WASHINGTON, December 3, 2024 – According to the latest edition of the World Bank’s International Debt Report, developing countries spent an unprecedented $1.4 trillion on servicing their external debt in 2023, with interest payments reaching their highest level in twenty years. Interest payments increased by nearly a third, totaling $406 billion, putting strain on budgets that could be allocated to critical areas such as health, education, and the environment.
The data reveals that financial pressure was most intense in the poorest and most vulnerable countries, those eligible for loans from the World Bank’s International Development Association (IDA).

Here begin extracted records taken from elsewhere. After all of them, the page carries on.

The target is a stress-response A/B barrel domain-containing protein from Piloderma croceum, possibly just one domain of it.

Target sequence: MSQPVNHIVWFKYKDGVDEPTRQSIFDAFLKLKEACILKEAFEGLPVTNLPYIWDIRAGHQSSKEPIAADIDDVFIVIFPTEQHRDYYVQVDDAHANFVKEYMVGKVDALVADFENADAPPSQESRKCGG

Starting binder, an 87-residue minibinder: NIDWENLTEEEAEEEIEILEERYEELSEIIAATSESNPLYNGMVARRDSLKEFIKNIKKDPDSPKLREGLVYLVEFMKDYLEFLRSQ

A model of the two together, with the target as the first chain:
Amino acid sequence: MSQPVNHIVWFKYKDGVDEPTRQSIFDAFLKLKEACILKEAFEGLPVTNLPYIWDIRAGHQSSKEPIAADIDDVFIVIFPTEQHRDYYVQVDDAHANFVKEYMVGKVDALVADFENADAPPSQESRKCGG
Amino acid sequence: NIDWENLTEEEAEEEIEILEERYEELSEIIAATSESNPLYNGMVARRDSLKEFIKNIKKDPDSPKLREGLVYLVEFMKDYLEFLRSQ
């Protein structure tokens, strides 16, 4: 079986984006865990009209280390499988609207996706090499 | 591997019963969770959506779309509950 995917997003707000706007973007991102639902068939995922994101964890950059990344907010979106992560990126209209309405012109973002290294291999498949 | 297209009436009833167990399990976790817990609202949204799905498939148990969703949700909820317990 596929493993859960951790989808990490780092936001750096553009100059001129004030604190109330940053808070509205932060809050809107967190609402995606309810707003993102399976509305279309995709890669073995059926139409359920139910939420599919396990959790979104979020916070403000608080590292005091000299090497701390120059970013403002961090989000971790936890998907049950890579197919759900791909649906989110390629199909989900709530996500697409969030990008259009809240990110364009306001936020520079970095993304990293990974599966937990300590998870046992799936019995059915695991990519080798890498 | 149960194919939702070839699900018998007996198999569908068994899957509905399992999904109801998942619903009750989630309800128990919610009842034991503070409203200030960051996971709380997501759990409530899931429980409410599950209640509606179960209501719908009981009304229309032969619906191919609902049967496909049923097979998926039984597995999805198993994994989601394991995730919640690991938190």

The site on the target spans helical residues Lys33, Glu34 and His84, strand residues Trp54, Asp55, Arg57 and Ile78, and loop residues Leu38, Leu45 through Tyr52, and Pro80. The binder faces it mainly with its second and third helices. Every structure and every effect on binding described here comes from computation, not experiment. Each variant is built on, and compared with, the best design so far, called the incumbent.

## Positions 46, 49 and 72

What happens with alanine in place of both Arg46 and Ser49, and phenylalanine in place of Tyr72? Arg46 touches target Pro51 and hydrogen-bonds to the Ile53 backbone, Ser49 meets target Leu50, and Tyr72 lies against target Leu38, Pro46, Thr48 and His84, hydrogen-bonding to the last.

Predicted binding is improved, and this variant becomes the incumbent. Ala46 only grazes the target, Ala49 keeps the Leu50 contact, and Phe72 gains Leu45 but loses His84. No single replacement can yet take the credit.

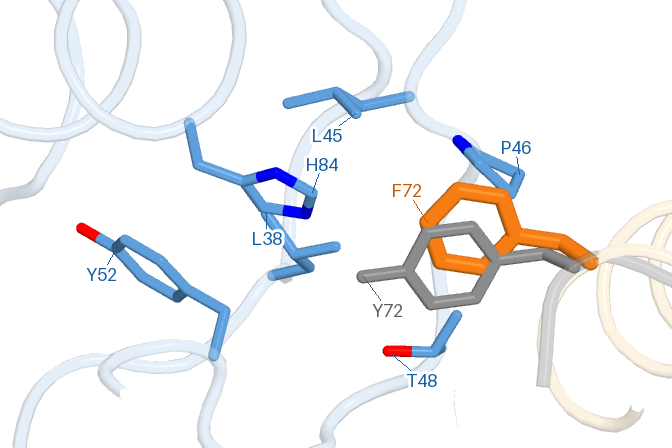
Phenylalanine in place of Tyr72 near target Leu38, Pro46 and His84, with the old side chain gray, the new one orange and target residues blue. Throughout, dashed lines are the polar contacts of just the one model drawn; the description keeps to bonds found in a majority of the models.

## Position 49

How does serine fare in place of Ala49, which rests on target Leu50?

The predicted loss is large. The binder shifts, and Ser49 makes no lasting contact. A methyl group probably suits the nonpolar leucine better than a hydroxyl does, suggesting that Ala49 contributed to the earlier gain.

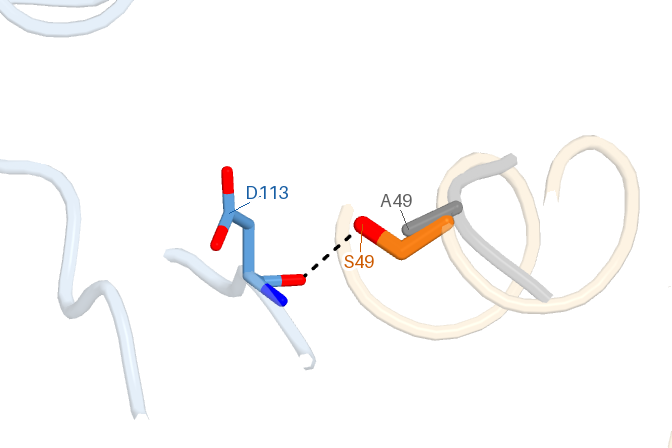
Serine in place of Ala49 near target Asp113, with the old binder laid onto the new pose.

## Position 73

In 2023, these countries paid a record $96.2 billion to repay their external debt. While principal repayments decreased by nearly 8% to $61.6 billion, interest charges soared to an unprecedented level of $34.6 billion in 2023, four times higher than a decade ago. On average, interest payments from IDA countries now amount to nearly 6% of their export earnings, a proportion not seen since 1999 and reaching as high as 38% for some of them.

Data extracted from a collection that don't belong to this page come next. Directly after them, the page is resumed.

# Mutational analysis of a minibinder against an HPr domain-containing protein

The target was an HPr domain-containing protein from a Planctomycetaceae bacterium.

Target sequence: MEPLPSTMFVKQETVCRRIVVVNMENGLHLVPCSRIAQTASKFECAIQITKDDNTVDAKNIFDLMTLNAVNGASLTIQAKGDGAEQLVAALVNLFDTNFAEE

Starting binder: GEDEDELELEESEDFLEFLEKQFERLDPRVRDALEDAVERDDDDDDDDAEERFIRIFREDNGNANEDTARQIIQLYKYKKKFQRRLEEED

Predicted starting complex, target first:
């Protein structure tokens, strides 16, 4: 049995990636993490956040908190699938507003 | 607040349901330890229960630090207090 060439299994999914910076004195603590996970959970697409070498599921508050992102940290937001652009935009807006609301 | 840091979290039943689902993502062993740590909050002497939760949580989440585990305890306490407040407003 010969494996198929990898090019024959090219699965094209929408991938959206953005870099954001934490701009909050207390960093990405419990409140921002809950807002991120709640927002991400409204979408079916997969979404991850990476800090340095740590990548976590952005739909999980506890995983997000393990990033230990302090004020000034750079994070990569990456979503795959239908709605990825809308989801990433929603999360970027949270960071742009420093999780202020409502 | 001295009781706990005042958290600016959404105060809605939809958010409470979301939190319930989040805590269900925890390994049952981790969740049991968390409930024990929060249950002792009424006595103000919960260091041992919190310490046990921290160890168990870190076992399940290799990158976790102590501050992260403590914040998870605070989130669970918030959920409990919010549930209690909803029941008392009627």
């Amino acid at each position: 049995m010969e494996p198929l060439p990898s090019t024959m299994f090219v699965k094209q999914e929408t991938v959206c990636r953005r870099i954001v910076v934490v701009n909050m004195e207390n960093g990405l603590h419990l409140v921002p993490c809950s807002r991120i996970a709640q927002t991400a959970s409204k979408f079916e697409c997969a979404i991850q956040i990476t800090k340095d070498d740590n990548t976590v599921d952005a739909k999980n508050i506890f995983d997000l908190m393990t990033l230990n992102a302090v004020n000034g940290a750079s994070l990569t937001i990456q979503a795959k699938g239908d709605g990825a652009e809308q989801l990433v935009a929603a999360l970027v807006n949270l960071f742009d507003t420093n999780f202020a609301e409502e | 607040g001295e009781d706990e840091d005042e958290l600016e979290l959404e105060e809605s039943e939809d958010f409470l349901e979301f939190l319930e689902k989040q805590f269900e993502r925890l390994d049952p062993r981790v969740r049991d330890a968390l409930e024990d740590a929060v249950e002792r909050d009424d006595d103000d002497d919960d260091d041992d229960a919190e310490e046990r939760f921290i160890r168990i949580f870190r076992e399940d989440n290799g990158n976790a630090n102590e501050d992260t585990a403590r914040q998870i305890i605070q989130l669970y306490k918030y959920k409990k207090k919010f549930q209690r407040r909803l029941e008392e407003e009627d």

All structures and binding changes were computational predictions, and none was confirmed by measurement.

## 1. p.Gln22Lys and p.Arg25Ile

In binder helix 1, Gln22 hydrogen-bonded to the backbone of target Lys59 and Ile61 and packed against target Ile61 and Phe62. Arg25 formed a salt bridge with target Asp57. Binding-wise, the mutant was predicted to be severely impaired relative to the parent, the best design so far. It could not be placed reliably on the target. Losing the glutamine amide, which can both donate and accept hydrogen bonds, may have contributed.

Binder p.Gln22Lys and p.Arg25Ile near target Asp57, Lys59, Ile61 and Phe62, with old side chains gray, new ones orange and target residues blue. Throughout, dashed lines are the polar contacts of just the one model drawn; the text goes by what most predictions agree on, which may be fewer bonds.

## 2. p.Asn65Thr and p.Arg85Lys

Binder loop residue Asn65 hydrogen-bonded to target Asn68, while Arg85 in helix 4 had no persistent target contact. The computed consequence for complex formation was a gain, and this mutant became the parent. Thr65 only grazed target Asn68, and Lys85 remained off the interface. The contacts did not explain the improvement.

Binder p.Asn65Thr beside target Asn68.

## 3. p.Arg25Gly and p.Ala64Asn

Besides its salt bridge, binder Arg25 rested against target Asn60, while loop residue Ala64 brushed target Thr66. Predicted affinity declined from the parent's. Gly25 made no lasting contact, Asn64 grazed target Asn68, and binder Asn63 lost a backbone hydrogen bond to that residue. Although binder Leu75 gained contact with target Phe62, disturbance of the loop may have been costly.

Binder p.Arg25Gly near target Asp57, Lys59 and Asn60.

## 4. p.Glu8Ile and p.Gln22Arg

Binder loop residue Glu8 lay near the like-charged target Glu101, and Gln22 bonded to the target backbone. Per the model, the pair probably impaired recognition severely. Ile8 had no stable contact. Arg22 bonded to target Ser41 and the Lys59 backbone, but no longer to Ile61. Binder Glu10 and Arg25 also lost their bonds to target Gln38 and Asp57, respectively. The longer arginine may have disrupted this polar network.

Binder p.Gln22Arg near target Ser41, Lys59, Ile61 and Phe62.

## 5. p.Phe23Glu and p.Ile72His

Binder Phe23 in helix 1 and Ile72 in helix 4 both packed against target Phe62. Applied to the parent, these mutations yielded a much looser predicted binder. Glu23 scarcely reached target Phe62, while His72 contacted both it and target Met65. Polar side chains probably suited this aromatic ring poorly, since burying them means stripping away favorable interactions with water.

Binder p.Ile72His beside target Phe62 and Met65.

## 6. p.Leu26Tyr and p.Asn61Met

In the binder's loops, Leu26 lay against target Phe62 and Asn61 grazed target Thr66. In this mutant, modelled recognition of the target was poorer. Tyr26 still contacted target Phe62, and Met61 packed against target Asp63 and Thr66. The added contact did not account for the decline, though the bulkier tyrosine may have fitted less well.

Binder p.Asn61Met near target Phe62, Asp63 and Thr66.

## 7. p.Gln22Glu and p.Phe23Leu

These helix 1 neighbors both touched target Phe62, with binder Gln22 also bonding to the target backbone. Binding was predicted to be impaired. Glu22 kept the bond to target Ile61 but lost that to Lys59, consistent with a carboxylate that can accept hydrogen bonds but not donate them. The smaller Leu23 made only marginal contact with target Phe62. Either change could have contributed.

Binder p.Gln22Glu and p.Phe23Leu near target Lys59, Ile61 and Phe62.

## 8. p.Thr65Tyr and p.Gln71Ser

Due to tightening credit conditions, the World Bank and other multilateral institutions have become the main lifeline for the poorest economies. Since 2022, foreign private creditors have received nearly $13 billion more in debt repayments from public sector borrowers in IDA countries than they have disbursed in new financing. During the same period, the World Bank and other multilateral institutions injected nearly $51 billion more in 2022 and 2023 compared to debt service payments received. The World Bank financed a third of this amount, totaling $28.1 billion.
“Multilateral institutions have become the last resort for poor economies striving to balance debt payments with expenditures on health, education, and other development priorities,” explains Indermit Gill, Chief Economist and Senior Vice President of the World Bank.
“In heavily indebted poor countries, development multilateral banks now play the role of lender of last resort, a role for which they were not designed. This reflects a failing financing system: except for funds injected by the World Bank and other multilateral institutions, money is flowing out of poor economies when it should be flowing in.”
The COVID-19 pandemic has significantly increased the debt burden of all developing countries, and the subsequent surge in global interest rates has made it more difficult for many of them to recover. By the end of 2023, the total external debt of all low- and middle-income countries reached a record $8.8 trillion, an 8% increase from 2020. The percentage increase was twice as high for IDA-eligible countries, whose total external debt rose to $1.1 trillion, an increase of nearly 18%.
In 2023, foreign borrowing became much more expensive for all developing countries. Interest rates on loans from public creditors doubled and exceeded 4%, while rates applied by private creditors increased by over one point to reach 6%, their highest level in 15 years. Finally, while global interest rates have started to decline, they are expected to remain higher than the average prevailing during the decade before the pandemic.
The International Debt Report presents key elements from the World Bank’s database on international debt statistics, the most comprehensive and transparent source of data on external debt of developing countries. It reflects increased efforts to ensure the accuracy of information on IDA countries’ debt, through reconciling data reported by these economies to the World Bank’s debtor reporting system with data provided by G7 and Paris Club creditors. This loan-by-loan reconciliation exercise resulted in a data concordance rate of 98%, reducing the margin of error from ten to just two points.
“Comprehensive data on government commitments can promote new investments, reduce corruption, and prevent costly debt crises,” says Haishan Fu, Chief Statistician of the World Bank and Director of the institution’s Development Data Group. “The World Bank has played a leading role in improving debt transparency worldwide, especially in IDA-eligible countries. In 2023, nearly 70% of these economies published public debt data, fully accessible on a government website, representing a 20-point increase from 2020. This is an encouraging sign for the future.”